*Records for the exercise*

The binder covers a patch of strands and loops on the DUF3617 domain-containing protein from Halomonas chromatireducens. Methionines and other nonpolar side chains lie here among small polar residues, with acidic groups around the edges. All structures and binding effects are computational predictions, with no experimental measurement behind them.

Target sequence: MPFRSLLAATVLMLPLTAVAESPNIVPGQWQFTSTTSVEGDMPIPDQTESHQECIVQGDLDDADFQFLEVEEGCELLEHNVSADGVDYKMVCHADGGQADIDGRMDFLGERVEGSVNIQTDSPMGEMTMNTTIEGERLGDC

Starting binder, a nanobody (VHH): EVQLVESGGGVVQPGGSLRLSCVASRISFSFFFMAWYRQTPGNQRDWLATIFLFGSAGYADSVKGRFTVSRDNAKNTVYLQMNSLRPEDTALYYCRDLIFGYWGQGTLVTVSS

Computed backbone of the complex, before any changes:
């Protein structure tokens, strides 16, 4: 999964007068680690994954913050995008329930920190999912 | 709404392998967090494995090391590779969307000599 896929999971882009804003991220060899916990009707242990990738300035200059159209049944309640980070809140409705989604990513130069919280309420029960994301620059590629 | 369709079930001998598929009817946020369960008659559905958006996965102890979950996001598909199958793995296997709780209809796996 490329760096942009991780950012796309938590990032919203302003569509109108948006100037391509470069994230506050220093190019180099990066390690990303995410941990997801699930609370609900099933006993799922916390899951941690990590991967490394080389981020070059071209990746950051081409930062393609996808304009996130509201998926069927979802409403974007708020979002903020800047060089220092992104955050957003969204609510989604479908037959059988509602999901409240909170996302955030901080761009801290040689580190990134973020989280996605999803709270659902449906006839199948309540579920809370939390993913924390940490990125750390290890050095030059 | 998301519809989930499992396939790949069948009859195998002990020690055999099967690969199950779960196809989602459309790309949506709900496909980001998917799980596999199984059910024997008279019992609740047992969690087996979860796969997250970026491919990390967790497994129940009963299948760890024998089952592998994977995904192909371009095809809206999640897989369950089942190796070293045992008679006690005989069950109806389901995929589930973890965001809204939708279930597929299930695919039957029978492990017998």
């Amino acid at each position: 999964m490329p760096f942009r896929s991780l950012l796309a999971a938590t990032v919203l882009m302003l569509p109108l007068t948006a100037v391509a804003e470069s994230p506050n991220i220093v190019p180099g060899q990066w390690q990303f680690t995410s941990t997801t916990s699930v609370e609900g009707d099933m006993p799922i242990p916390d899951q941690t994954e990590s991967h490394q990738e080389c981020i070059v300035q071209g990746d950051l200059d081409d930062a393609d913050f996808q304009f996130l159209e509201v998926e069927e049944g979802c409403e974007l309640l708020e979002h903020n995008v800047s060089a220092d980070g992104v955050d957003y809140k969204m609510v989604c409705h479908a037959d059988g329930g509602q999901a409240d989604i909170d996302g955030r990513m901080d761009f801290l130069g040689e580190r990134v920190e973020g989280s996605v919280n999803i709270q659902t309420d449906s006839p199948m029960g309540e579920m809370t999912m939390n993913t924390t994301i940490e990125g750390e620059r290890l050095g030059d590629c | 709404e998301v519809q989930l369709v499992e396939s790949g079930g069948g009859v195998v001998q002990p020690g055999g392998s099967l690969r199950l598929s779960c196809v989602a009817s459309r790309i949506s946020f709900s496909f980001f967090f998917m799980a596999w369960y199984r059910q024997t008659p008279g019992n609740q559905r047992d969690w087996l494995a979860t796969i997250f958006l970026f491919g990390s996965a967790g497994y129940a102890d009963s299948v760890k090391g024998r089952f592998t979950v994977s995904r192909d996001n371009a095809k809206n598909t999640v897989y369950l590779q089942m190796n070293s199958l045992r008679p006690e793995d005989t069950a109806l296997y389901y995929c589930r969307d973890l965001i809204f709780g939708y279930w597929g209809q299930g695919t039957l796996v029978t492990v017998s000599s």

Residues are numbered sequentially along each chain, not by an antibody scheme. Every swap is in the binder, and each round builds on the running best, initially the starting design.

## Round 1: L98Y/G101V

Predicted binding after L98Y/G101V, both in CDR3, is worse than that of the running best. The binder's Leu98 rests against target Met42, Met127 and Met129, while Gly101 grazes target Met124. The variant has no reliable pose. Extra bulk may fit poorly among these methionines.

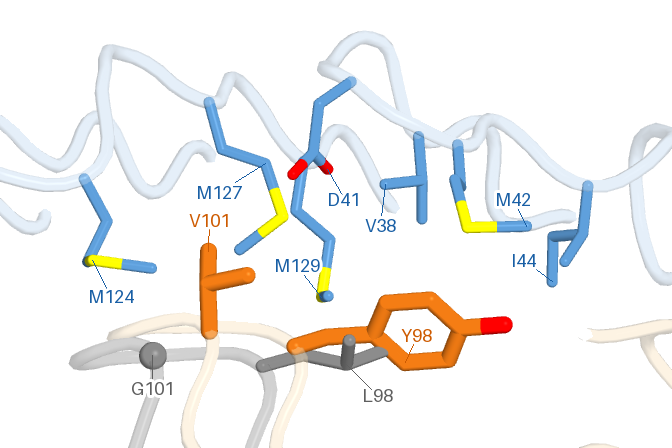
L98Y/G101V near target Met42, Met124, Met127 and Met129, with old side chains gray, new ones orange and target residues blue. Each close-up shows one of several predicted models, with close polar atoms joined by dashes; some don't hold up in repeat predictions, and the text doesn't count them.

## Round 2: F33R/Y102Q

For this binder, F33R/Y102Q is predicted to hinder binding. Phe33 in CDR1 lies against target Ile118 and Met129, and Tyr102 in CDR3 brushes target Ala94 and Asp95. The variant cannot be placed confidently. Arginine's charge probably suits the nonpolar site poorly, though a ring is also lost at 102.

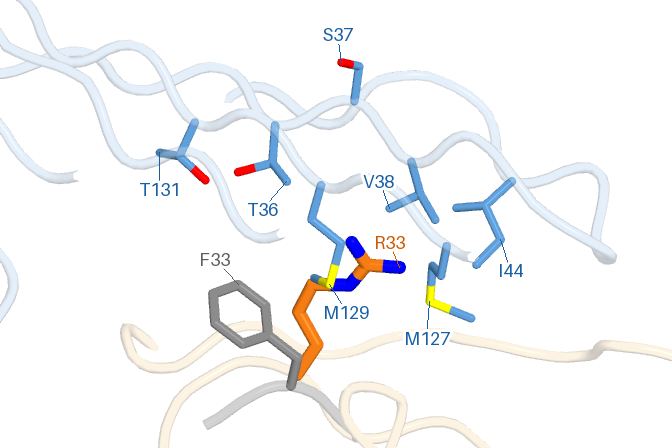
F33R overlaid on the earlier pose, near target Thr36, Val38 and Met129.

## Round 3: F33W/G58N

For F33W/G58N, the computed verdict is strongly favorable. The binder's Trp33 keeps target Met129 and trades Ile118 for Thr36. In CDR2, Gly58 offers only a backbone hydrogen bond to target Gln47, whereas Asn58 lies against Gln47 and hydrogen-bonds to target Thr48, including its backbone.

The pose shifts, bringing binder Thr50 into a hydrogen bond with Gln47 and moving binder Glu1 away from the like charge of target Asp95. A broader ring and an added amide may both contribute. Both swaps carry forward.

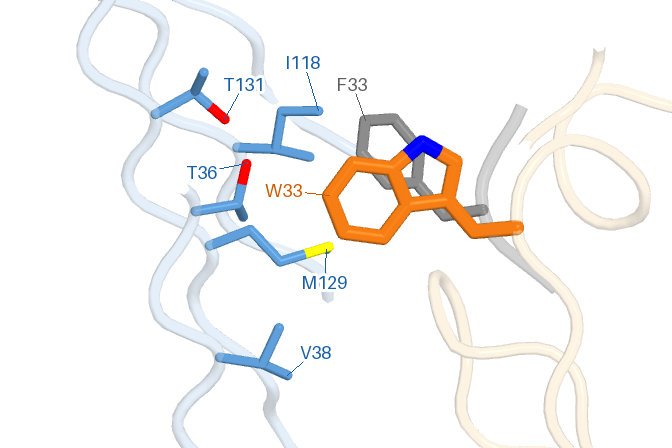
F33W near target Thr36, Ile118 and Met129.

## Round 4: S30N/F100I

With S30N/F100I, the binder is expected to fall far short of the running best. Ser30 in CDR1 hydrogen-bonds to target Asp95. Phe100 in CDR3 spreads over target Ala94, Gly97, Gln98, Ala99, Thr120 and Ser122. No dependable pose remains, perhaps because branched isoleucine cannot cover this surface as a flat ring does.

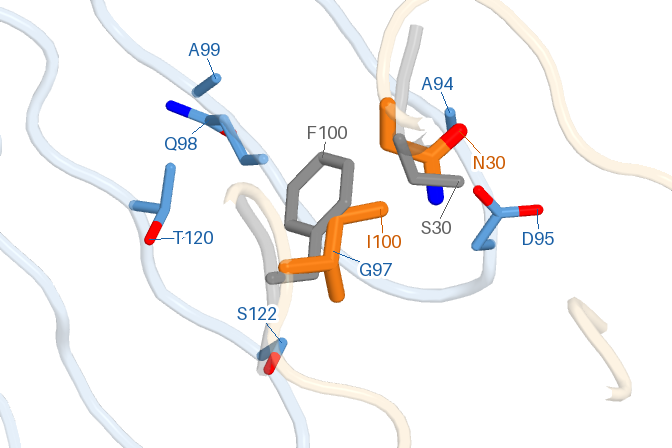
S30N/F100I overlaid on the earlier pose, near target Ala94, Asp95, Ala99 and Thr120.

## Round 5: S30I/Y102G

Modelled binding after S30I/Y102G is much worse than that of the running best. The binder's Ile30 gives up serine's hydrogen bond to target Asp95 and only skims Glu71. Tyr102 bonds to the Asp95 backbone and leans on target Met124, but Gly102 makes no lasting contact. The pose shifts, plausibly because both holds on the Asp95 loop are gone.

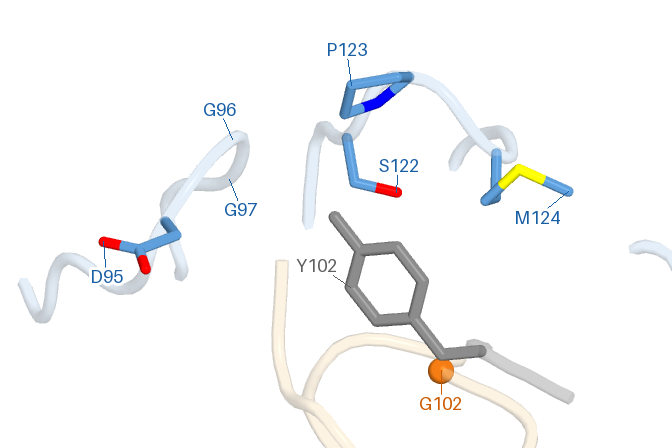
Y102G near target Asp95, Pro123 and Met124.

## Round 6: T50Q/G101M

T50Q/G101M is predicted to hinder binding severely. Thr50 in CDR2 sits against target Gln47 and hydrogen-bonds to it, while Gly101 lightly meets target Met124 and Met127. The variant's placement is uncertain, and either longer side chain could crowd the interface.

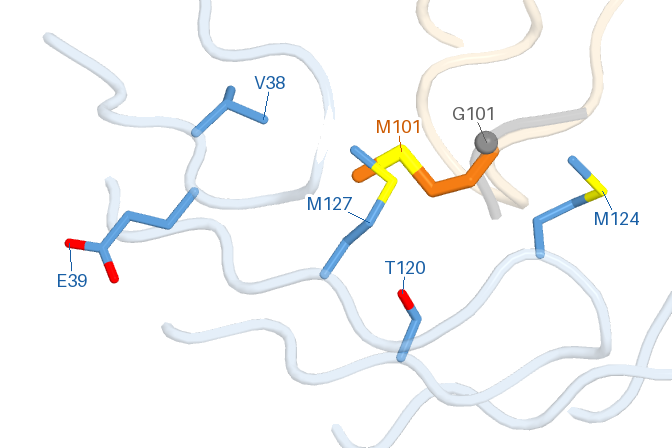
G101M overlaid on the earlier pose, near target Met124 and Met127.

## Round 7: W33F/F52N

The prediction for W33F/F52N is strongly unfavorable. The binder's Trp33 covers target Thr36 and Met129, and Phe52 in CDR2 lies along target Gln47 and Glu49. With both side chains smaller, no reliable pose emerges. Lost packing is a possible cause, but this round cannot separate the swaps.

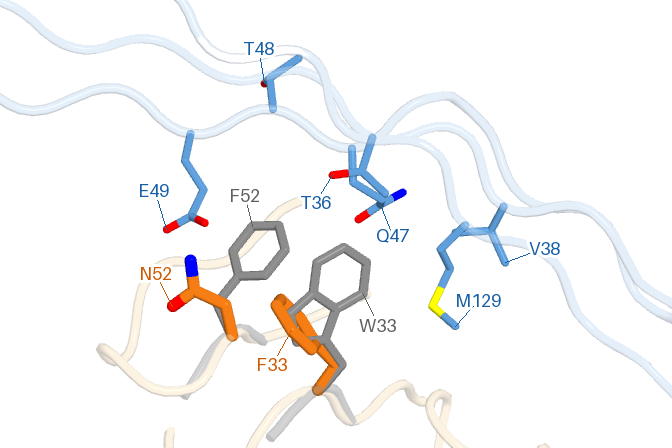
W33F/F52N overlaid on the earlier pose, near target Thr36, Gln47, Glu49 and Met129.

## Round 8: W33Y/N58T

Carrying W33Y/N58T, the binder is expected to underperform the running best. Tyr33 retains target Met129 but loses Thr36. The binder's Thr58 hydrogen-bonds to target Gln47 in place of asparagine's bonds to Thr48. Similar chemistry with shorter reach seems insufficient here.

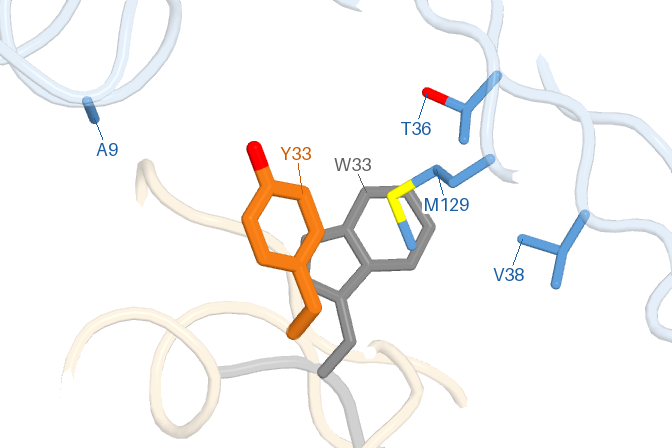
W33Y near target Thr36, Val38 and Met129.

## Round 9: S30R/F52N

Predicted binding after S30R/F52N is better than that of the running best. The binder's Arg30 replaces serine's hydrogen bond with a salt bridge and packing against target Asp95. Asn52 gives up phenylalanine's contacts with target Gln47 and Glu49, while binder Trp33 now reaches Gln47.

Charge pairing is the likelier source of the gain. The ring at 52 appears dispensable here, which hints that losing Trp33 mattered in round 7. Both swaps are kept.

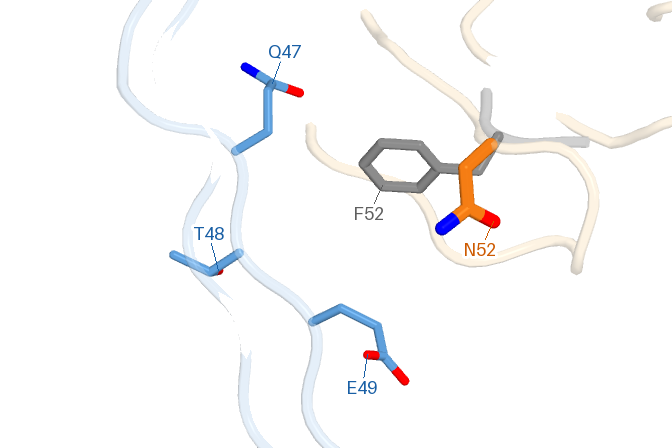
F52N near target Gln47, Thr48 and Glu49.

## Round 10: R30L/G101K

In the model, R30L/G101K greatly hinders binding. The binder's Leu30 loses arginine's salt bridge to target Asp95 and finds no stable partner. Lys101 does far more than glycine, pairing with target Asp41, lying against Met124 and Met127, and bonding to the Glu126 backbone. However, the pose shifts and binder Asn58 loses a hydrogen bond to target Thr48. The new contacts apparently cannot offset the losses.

*Assignment*
Using the listing above, reproduce word for word every line from the one containing "## Round 5: S30I/Y102G" through the one containing "## Round 7: W33F/F52N". Pictures must be left out.

*Output for this exercise*
## Round 5: S30I/Y102G

Modelled binding after S30I/Y102G is much worse than that of the running best. The binder's Ile30 gives up serine's hydrogen bond to target Asp95 and only skims Glu71. Tyr102 bonds to the Asp95 backbone and leans on target Met124, but Gly102 makes no lasting contact. The pose shifts, plausibly because both holds on the Asp95 loop are gone.

Y102G near target Asp95, Pro123 and Met124.

## Round 6: T50Q/G101M

T50Q/G101M is predicted to hinder binding severely. Thr50 in CDR2 sits against target Gln47 and hydrogen-bonds to it, while Gly101 lightly meets target Met124 and Met127. The variant's placement is uncertain, and either longer side chain could crowd the interface.

G101M overlaid on the earlier pose, near target Met124 and Met127.

## Round 7: W33F/F52N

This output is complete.